If the children themselves have sufficient funds or arrange financing with the bank, in principle no problems arise in this regard, but the cat is in the wheel if the parents want to give the money for the purchase of the bare property to the children first.
There has already been a great deal of discussion about this prior gift, and the position of the tax authorities has changed several times over the years, mainly regarding the question of whether or not gift tax should be paid on the gift to the children. Certainly at the time of the creation of the Flemish Tax Administration, changes or additions to the current position were made at every turn, until the Council of State put a stop to the Flemish Tax Administration and annulled the position in its entirety.
Since then, in Flanders it has again been possible to donate the money for the purchase of the bare property to the children by means of an unregistered bank gift - and thus without paying gift tax.
Time of donation
The next question that arises is that of the time at which the gift should be made, namely whether it should already take place prior to the compromise, or whether it is sufficient that the money is transferred prior to the authentic deed. Recently, the federal administration published the position that the bare owner must already have made the donation prior to the signing of the deed. the compromise must have the money for payment the bare ownership. A gift after the compromise is therefore too late. This regulation is currently applicable to split purchases in the Walloon and Brussels Capital Regions.

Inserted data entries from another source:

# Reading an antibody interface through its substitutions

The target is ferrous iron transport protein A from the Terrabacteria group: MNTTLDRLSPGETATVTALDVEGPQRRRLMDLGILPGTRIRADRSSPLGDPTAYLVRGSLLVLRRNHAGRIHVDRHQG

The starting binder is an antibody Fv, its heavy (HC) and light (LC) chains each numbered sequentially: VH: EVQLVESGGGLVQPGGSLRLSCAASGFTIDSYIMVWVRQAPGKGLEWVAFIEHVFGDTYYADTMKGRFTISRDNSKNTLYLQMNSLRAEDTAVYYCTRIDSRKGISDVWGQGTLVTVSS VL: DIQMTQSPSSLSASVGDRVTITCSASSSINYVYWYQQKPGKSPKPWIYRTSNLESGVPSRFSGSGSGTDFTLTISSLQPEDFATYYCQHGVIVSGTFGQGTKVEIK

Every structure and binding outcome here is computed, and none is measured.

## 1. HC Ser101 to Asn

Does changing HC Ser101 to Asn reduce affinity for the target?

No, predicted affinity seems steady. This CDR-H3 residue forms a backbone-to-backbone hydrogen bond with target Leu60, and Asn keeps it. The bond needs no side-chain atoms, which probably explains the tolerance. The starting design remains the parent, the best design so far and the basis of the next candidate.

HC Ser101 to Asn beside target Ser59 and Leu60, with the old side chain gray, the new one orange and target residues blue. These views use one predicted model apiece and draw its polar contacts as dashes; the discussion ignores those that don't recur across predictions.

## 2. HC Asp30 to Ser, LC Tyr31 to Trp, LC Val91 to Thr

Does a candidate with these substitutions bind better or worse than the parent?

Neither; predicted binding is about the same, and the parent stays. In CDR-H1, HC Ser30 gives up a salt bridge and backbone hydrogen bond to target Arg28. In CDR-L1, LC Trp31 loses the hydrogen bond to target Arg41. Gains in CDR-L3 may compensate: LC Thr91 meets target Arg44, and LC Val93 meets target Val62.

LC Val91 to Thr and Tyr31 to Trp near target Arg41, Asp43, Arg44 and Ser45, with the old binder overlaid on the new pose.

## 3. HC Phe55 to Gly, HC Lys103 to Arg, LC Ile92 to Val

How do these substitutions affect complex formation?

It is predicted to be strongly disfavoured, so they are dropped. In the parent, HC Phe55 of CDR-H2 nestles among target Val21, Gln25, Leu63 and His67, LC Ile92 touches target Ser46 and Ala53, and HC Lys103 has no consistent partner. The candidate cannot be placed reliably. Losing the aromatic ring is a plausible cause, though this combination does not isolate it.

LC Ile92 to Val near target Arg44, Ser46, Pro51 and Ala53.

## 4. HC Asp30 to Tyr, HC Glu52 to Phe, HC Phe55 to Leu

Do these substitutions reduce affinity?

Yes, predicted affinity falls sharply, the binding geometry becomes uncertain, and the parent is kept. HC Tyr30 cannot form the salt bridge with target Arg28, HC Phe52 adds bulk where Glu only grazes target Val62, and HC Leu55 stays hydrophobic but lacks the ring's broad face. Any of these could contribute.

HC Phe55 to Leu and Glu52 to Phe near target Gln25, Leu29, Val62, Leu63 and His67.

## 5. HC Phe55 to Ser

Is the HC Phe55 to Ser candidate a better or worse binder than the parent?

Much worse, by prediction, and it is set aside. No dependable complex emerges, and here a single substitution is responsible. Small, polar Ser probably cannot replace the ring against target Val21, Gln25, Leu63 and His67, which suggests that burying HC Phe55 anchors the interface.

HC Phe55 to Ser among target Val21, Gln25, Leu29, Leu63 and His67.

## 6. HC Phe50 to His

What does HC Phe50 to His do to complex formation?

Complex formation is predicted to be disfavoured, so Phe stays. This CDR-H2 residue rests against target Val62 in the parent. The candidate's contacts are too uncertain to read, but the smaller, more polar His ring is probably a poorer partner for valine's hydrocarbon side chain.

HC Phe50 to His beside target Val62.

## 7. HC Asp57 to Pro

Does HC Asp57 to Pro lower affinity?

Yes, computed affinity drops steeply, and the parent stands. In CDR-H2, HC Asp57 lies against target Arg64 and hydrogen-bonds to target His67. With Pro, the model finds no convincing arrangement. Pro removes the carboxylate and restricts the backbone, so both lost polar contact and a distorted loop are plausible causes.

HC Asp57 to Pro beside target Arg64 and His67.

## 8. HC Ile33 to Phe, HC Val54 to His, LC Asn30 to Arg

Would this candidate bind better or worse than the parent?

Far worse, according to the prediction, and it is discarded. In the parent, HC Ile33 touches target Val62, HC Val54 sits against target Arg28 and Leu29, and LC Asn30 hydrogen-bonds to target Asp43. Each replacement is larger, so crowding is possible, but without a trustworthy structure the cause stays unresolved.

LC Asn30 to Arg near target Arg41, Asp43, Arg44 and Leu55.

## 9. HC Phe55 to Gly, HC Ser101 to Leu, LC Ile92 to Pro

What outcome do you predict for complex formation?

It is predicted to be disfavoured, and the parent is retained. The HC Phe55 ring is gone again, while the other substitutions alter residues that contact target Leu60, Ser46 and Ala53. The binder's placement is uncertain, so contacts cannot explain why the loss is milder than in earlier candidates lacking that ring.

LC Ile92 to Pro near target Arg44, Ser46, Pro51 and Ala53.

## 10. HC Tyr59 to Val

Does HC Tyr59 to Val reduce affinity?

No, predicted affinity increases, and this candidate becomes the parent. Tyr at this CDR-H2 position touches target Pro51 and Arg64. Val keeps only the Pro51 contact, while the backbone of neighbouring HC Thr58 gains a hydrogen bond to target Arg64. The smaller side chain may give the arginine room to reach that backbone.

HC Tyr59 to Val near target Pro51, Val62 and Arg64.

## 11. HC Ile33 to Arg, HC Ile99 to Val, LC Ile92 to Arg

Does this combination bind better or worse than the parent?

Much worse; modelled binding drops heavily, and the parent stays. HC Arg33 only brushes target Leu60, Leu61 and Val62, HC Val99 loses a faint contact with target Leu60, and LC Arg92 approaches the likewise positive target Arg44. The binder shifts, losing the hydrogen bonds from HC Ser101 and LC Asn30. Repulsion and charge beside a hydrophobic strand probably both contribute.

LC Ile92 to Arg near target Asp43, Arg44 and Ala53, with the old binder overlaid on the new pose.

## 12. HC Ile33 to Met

We had to wait and see what Vlabel's attitude would be - would the federal position be followed or not? This has recently been clarified by means of position 20067. In this position Vlabel confirms that the compromise not the decisive moment at which the gift must be made and that it is therefore sufficient for the funds to be in the children's accounts at the time when the authentic deed is executed. It is important in this respect that the compromise clearly states that the advance payment will be made exclusively by the usufructuary and that, when the balance of the purchase price is paid, it will be charged in full against his/her share in the sale price.